A Christian might say, “Okay, it still has binding force on us, but culture has changed and now we have other ways of making ourselves remember—like having framed verses or listening to scripturally rich music.”
I’m still not completely comfortable. I’m sure it’s a good idea for us to place reminders around ourselves that we are God’s people. There’s a good reason to have Scripture verses in calligraphy on our walls, on index cards in our cars, and even perhaps—if you absolutely must—on a necktie.
But the most direct parallel to doing that would seem to be God’s command in Deuteronomy to bind God’s words ” as a sign on your hand” and “write them on the doorposts of your house” (Deut 6:4–9)—the commands which gave rise to the contemporary and ancient Jewish custom of wearing phylacteries.
And God said tassels. That’s not culturally impossible for us to do. So what right do we have to turn tassels into calligraphy and neckties?
As you can see, there are some problems with trying to apply this passage more or less directly. I think there is truth in this kind of direct application, because OT Jews and NT Christians are both touched deeply by sin; we need all the help we can get to be truly holy.

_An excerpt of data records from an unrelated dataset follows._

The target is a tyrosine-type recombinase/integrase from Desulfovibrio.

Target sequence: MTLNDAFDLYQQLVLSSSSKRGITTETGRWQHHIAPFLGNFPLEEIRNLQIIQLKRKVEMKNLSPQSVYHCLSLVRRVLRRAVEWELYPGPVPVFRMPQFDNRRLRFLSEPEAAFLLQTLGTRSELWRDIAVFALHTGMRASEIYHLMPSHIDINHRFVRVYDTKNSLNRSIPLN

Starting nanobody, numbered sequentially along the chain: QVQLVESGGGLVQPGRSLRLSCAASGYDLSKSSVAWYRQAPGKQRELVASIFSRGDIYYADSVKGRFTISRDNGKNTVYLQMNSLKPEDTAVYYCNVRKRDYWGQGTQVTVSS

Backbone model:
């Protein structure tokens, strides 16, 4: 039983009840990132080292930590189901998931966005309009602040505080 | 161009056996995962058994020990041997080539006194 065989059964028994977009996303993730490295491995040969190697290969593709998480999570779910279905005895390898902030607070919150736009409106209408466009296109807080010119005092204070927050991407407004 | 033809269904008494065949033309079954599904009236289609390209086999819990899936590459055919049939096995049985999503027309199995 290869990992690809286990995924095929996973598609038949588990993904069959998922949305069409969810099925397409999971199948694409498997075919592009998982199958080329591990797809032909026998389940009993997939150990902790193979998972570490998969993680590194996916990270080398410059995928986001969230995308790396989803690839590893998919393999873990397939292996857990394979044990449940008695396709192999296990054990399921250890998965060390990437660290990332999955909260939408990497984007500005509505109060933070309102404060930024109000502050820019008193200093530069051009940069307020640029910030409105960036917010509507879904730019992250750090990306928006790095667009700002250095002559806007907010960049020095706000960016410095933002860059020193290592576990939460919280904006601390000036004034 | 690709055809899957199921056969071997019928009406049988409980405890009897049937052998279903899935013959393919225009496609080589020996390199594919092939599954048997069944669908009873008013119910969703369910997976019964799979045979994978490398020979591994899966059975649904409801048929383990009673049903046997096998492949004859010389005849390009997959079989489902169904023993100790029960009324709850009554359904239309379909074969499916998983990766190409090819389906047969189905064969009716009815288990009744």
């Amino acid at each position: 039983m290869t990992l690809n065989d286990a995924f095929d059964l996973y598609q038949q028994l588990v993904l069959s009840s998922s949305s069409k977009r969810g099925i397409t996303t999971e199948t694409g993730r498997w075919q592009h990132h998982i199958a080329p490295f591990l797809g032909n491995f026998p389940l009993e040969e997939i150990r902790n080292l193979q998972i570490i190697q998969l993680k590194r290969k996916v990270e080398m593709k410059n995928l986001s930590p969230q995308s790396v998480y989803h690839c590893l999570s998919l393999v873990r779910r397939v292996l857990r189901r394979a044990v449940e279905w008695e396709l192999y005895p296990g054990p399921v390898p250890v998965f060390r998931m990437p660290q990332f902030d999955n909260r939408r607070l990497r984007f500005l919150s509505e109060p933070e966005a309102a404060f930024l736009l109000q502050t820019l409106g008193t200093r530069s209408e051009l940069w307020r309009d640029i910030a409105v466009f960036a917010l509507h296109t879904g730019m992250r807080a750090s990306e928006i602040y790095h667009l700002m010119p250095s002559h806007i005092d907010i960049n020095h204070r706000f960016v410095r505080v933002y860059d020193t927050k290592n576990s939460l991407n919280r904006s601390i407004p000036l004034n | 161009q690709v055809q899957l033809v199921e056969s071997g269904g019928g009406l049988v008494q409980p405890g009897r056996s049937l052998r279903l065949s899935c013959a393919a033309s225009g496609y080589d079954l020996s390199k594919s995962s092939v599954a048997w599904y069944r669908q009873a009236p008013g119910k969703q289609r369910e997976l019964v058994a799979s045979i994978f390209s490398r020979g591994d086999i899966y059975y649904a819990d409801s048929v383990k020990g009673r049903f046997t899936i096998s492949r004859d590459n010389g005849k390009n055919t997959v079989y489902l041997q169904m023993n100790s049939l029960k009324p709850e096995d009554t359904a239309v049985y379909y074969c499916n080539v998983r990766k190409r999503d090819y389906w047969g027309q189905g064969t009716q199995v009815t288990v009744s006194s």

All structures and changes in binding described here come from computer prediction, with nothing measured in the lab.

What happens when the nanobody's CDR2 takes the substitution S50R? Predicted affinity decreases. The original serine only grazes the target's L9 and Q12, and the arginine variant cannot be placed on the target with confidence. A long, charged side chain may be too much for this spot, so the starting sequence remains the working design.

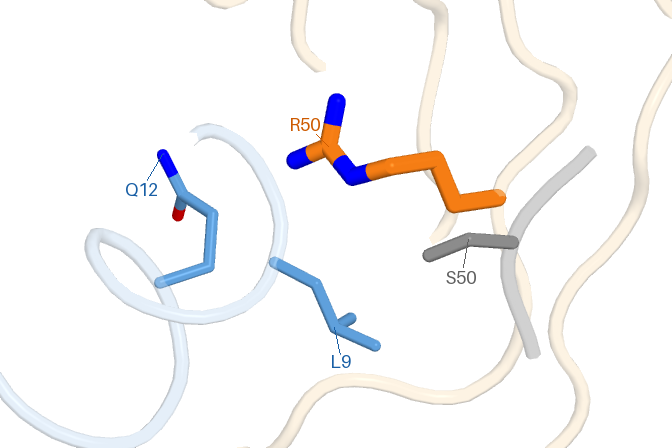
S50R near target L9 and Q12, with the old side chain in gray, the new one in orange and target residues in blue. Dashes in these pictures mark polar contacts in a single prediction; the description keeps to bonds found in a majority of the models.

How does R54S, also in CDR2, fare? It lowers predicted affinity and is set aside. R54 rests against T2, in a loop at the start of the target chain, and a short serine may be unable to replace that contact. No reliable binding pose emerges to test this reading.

Option 2: Redemptive History
But Biblical Theology (or a near equivalent in this context, Redemptive History) changed my perspective. It has helped me remember that OT Jews and NT Christians, despite their similarities, have some very significant differences. Those differences help me see how this little command to wear tassels isn’t just a factoid; I can go from tassels to Christ without doing any violence to the text. In fact, I’ll be doing a sort of violence to it if I don’t go to Christ.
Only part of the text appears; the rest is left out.